本发明提供一种具有高敲除率的人PD1基因sgRNA,所述sgRNA用来敲除PD1基因;所述sgRNA的核苷酸序列为序列表中SEQ ID NO:4、SEQ ID NO:6或SEQ ID NO:8所示。本发明所述针对人PD1基因的sgRNA靶点,转染到稳定表达PD1的293T细胞中,对PD1基因的敲除率为71.92‑90.97%;转染到T细胞中,对PD1基因的敲除率为58.26‑72.67%;本发明所述针对人PD1基因的sgRNA靶点,转染到T细胞中,得到Crispr‑PD1‑T细胞,对结肠癌细胞系LoVo均表现出显著的特异性细胞毒性作用并呈现效靶比梯度依赖性即效靶比越高细胞毒性作用越强。

Description

一种具有高敲除率的人PD1基因sgRNA及含有该sgRNA的质粒、 T细胞
技术领域
本发明涉及一种具有高敲除率的人PD1基因sgRNA及含有该sgRNA的质粒、T细胞,属于基因工程技术领域。
背景技术
PD-1(程序性死亡受体1,programmed death 1) 蛋白属于免疫球蛋白超家族成员,可表达于活化的T细胞、B细胞和骨髓细胞,以及CD4-CD8-胸腺细胞。PD-1有两个配体,即PD-L1(B7-H1)和PD-L2(B7-DC),均为B7家族中的新成员。PD-1是免疫抑制性受体,与其配体PD-L1、PD-L2相互作用传递抑制性信号,在免疫应答中发挥负向调控作用。T细胞上的PD-1与肿瘤细胞中的PD-L1/ PD-L2的结合,可抑制活化的T细胞攻击肿瘤细胞,导致免疫系统不能发挥全部作用,使肿瘤细胞逃逸。
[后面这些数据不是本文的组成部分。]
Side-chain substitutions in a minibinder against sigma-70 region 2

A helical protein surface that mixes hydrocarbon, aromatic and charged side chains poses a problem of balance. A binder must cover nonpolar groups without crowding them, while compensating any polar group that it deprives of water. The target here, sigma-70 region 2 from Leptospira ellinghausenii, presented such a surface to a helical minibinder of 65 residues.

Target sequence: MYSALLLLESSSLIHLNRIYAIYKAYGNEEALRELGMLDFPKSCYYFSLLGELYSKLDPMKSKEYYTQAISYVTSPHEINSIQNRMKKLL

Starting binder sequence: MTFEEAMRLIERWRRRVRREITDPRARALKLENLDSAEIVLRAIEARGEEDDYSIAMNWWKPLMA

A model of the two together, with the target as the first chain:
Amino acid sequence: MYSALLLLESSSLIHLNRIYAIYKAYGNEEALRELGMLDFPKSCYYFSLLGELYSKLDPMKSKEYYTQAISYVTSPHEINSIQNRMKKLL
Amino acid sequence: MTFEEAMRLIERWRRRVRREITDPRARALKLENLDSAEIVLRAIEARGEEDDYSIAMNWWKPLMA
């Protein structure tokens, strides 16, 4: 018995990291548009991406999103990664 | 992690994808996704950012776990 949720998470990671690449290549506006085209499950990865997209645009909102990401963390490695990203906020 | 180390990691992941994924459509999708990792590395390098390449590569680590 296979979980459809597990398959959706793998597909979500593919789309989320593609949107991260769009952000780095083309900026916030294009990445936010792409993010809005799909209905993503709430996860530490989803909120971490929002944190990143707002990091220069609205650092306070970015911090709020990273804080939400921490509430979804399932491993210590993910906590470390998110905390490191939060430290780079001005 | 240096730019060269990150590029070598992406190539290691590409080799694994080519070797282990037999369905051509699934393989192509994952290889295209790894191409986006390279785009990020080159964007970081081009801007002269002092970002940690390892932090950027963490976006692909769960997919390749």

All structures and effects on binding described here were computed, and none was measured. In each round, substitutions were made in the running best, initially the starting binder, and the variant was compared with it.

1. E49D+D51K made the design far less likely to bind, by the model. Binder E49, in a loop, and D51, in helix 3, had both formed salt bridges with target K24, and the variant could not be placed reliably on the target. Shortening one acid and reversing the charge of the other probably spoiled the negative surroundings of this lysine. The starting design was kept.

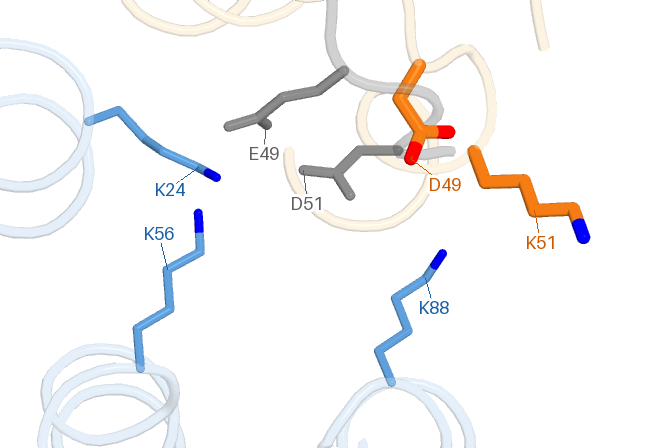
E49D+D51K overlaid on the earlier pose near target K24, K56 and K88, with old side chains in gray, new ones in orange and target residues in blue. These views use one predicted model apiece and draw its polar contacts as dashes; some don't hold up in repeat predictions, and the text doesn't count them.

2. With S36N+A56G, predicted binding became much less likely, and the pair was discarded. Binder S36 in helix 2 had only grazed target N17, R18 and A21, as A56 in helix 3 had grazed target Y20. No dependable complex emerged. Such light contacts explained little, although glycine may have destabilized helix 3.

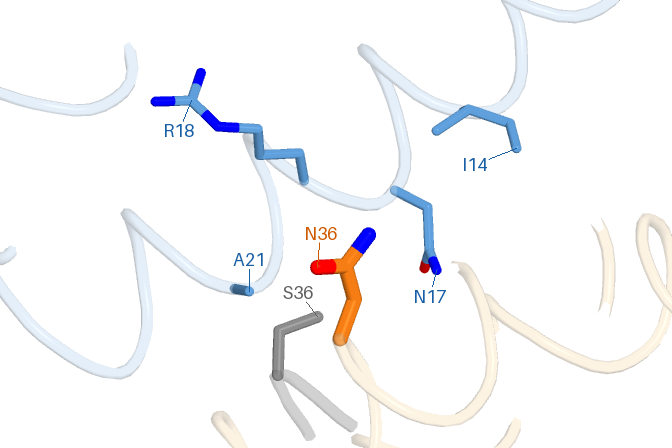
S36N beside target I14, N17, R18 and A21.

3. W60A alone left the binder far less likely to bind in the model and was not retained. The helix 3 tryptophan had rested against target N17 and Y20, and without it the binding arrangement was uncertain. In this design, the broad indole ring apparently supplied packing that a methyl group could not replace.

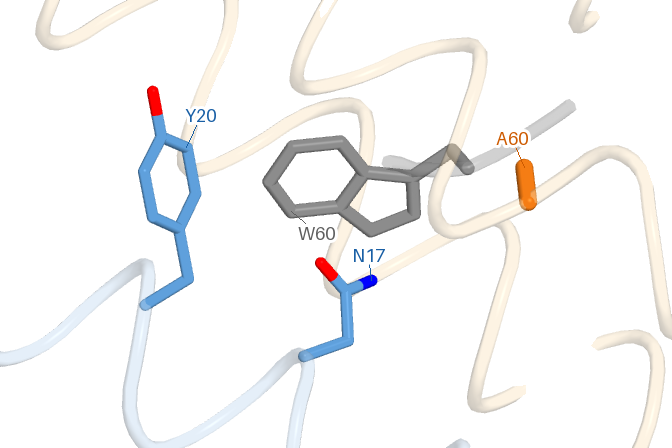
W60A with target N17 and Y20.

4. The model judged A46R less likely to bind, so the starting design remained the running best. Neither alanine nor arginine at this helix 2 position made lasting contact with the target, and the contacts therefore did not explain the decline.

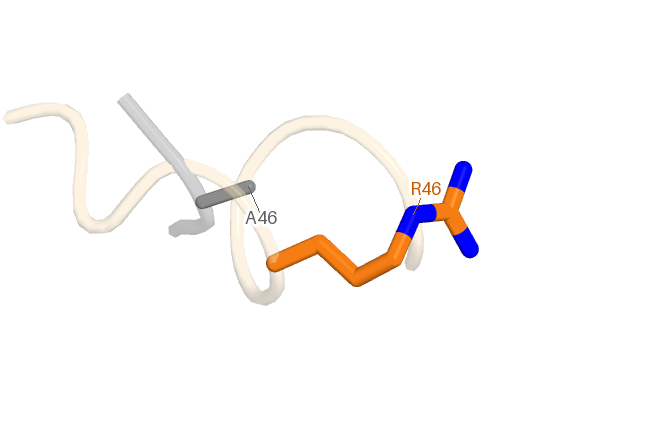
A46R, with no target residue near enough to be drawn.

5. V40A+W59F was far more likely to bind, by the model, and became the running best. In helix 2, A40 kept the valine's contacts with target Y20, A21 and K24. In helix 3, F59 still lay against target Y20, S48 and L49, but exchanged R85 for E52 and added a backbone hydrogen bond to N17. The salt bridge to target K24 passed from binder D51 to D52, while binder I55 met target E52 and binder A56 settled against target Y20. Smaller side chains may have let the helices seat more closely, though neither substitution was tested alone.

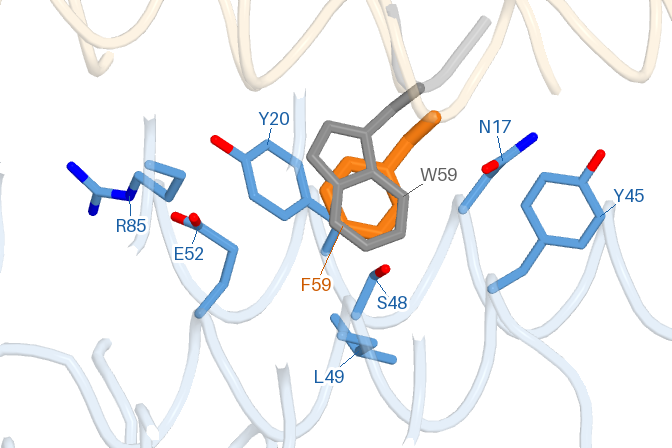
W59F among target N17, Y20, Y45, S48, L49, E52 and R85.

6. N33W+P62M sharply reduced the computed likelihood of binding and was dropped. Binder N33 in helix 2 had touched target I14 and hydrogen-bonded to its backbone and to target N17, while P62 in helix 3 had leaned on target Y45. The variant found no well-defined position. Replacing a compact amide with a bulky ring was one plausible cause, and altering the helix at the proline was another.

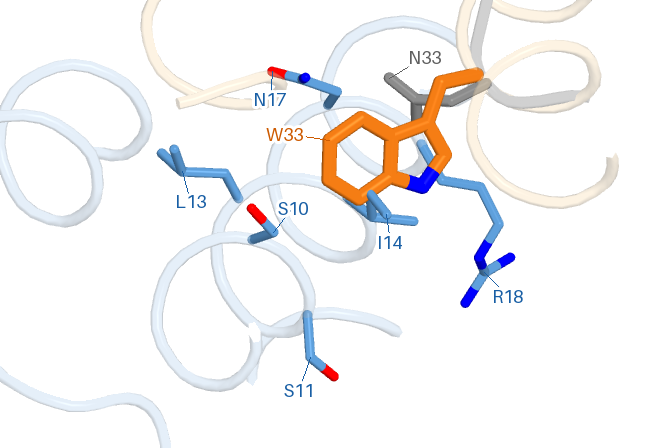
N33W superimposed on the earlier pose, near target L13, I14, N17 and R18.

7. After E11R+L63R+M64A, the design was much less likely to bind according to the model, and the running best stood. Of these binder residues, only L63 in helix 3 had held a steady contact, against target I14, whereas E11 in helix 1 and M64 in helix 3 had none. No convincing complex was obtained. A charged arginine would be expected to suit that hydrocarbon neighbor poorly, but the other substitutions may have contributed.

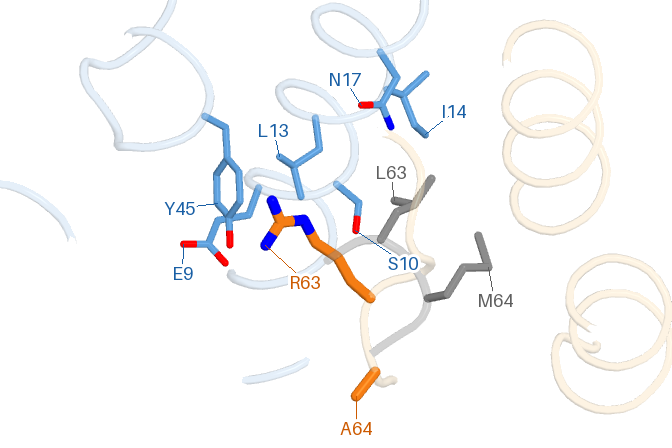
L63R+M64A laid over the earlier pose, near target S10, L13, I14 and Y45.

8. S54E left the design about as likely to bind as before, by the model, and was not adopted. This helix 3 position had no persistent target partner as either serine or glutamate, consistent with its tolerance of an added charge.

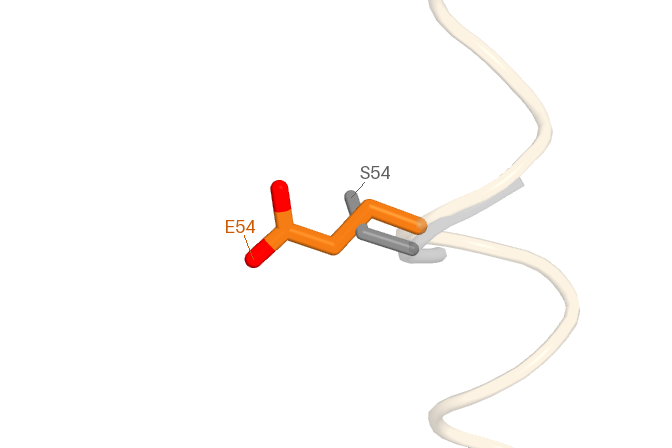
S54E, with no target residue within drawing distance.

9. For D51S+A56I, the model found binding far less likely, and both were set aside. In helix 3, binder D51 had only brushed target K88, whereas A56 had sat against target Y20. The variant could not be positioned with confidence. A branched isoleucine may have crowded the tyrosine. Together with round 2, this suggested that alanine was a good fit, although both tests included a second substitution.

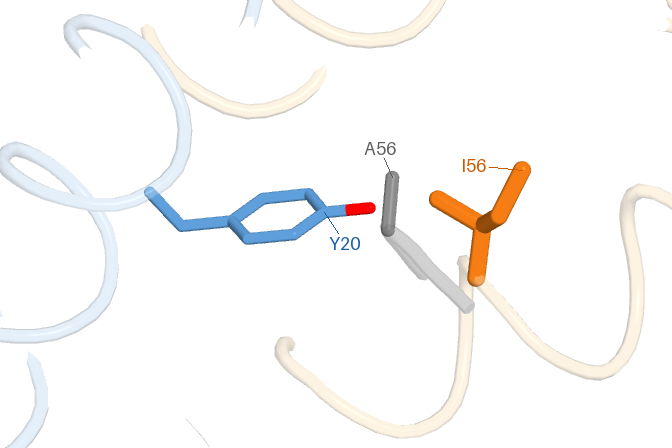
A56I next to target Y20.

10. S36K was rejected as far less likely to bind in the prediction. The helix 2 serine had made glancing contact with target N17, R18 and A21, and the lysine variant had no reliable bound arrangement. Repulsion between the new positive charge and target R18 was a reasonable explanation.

Crispr/Cas9技术是非常热门的基因编辑操作工具,目前华西医院已报道利用Crispr技术敲除T细胞中的PD1,具有安全无副作用的优势。目前用于设计sgRNA的网站有十多个,同一个基因设计出来的sgRNA序列多达数百个,其每个sgRNA导入细胞内后造成的敲除效率是不同的,需要筛选出敲除效率高的sgRNA。
CN103820454B专利虽然提供了180个PD1的sgRNA序列,但只给出了其中4个单sgRNA和4个双sgRNA的效果,对于其余sgRNA并没有验证其敲除效率。CN107586777A专利虽然也提供了131个sgRNA,但对于其效果只提供了sgRNA活性,没有涉及具体的敲除效率。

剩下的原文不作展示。